Bidders spent a total of £6.83m, much of it on two Wiltshire farms, during a two stage Dreweatt Neate property auction in September.
At the first, held during the afternoon at the Bear Hotel in Devizes, the audience in the packed ballroom watched as a local farmer secured Down Farm, between Pewsey and Everleigh, for £3.6m.
The 500 acre farm has outbuildings and a pair of cottages but no farmhouse, although planning permission has been granted to build one.
The auction moved venues to the Hilton Hotel at Swindon for an evening sale, where the room was again packed. The audience spent another £3.23m between them.
“There was enthusiastic bidding for properties which owners obviously wanted to sell and where realistic reserve prices had been set as a result,” said auctioneer Charles Lucas.
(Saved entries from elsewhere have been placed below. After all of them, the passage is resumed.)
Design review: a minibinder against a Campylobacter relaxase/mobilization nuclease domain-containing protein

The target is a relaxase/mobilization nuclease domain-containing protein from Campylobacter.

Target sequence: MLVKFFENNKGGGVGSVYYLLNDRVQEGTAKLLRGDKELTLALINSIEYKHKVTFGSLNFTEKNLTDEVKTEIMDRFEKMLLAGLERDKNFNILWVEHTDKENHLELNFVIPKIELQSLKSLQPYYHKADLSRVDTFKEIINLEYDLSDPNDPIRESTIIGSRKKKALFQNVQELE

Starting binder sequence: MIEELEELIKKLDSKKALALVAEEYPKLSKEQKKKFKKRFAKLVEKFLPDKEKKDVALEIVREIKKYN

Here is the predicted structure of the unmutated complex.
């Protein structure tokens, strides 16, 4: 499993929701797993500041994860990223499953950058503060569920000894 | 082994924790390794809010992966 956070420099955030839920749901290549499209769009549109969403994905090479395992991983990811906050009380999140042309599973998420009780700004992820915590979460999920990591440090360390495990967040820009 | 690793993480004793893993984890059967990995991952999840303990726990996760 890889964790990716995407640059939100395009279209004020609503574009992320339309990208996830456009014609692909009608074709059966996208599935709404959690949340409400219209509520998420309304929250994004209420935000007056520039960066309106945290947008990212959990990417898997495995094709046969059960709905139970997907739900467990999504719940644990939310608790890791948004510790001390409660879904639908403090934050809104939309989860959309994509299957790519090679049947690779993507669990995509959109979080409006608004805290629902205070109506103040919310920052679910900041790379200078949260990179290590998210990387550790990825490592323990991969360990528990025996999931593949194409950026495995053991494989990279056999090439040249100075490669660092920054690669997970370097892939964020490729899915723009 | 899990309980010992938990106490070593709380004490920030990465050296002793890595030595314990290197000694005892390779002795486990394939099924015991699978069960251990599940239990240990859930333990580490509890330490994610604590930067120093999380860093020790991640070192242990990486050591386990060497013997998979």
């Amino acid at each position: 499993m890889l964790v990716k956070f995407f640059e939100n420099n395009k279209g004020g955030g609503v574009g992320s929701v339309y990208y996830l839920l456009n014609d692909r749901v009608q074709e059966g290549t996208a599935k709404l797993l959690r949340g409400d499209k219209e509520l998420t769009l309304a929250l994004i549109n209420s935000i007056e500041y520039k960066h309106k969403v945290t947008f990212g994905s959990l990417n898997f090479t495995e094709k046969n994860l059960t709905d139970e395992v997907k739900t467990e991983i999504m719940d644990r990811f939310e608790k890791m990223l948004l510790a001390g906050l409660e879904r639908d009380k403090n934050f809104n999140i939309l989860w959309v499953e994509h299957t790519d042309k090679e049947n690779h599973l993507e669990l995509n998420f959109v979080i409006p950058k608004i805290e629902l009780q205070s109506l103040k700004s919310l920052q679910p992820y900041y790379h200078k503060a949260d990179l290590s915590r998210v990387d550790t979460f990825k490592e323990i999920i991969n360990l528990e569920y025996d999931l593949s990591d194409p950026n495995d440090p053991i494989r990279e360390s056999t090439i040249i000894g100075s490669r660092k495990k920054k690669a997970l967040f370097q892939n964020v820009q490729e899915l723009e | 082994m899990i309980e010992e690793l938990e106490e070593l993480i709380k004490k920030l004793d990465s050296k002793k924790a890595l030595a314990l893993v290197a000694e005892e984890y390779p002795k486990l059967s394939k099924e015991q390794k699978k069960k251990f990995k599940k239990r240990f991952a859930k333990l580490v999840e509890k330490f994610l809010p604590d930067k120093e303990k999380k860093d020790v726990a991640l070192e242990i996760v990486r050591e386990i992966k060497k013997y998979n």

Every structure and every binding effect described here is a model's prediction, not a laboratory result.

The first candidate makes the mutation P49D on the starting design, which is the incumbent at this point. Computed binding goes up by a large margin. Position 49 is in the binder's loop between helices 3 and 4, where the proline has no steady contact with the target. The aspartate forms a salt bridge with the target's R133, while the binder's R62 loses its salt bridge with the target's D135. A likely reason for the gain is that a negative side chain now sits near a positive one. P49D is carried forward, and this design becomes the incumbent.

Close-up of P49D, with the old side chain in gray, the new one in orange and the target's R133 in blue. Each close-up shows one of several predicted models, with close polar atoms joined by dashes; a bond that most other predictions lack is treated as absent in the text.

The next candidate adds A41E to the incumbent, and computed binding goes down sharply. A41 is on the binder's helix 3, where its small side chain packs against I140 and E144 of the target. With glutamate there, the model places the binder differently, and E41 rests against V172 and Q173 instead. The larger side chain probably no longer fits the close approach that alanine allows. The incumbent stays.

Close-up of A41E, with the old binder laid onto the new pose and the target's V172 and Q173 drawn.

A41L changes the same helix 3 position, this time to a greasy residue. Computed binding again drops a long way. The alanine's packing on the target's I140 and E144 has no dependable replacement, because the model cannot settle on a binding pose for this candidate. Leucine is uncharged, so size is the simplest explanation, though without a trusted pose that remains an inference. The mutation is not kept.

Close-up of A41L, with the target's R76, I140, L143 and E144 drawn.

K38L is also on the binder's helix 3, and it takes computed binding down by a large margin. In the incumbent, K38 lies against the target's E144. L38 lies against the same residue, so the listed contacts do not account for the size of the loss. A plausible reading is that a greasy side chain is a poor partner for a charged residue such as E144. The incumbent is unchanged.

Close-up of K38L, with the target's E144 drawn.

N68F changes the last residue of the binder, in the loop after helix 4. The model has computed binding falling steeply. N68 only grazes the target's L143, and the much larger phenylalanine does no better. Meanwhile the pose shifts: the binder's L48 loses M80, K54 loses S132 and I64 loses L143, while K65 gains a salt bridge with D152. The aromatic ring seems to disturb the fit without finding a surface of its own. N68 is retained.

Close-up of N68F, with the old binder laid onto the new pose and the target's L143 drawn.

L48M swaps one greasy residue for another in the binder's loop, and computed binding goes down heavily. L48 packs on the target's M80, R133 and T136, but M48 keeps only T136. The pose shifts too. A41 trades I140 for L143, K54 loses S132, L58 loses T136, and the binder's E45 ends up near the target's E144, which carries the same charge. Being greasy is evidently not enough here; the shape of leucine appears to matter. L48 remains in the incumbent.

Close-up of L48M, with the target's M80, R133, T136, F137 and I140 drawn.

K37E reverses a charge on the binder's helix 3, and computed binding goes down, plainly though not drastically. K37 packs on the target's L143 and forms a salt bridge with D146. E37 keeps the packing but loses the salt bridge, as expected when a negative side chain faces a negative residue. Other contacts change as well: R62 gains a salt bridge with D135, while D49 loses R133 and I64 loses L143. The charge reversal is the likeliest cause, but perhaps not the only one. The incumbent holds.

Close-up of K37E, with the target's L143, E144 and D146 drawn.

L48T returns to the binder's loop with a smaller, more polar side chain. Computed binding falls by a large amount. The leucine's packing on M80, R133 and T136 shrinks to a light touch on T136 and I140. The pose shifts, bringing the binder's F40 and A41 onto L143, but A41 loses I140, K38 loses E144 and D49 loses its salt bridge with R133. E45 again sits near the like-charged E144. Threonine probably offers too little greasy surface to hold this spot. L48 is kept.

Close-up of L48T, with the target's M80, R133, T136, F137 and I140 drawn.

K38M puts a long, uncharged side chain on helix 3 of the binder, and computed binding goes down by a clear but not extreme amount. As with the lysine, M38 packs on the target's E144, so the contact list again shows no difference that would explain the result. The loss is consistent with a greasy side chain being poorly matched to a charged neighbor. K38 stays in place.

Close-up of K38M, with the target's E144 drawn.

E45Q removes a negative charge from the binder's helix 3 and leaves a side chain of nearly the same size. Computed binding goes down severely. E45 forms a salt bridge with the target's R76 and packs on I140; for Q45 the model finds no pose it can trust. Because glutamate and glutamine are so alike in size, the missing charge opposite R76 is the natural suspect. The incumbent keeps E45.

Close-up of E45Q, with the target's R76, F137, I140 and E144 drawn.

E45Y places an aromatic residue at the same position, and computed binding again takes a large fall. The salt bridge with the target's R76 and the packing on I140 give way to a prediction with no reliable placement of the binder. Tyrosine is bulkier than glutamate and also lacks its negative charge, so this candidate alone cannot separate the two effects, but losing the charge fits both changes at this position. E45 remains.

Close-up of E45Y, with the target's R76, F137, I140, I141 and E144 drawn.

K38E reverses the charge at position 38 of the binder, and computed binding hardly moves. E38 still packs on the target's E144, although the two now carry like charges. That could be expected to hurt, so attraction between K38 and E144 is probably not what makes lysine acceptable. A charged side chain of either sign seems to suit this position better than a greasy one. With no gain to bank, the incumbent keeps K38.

“The sale clearly demonstrates there are people out there who want to buy the right property. In the current market, the essentials are character or individuality or something that offers the prospect of a project to which the buyer can add value.
“Having read the market correctly, that was exactly the line-up of lots we had achieved and as a result we were able to record an 80 per cent success rate, selling 17 of the lots offered having negotiated some sales before and after the auction.
“The farm sale demonstrates there will always be demand for quality agricultural land – no matter what the economic climate, people still have to eat!”
The second Wiltshire farm sold at the auction is Wick Farm, at Heddington Wick, near Calne. It has a prominent position in the hamlet at the head of the Common with extensive views to the Marlborough Downs and Cherhill White Horse.
“This is a different type of property from Down Farm but current experience shows that it is still a type very much in demand,” Mr Lucas said.
“The farmhouse has been unoccupied for 19 years and needs complete renovation but the adjoining stables and other outbuildings have great potential for creating additional accommodation and there are also buildings that are suitable for a change of use to equestrian, subject to consents. Top guide price was £750,000 but the farm, in four lots, made a total of £909,000.
“On a smaller scale, 2, Purton Stoke, near Swindon, a two bedroom cottage with an adjoining grass paddock, giving the property a total size of 1.3 acres, sold for £174,000. In Swindon itself, 188, Ermin Street, Stratton St. Margaret, a three bedroom Victorian semi-detached house needing modernisation and sitting in a quarter acre with outline planning permission for two dwellings, sold for £270,000.
“In Gloucestershire, a property called The Meadows at Alvington, between Lydney and Chepstow, sold for £385,000, while three parcels of pasture at Holt, near Trowbridge, totalling 45 acres demonstrated the continuing demand by making a total of £258,000.”
Entries are now being invited for the next sale, to be held at Swindon on December 8.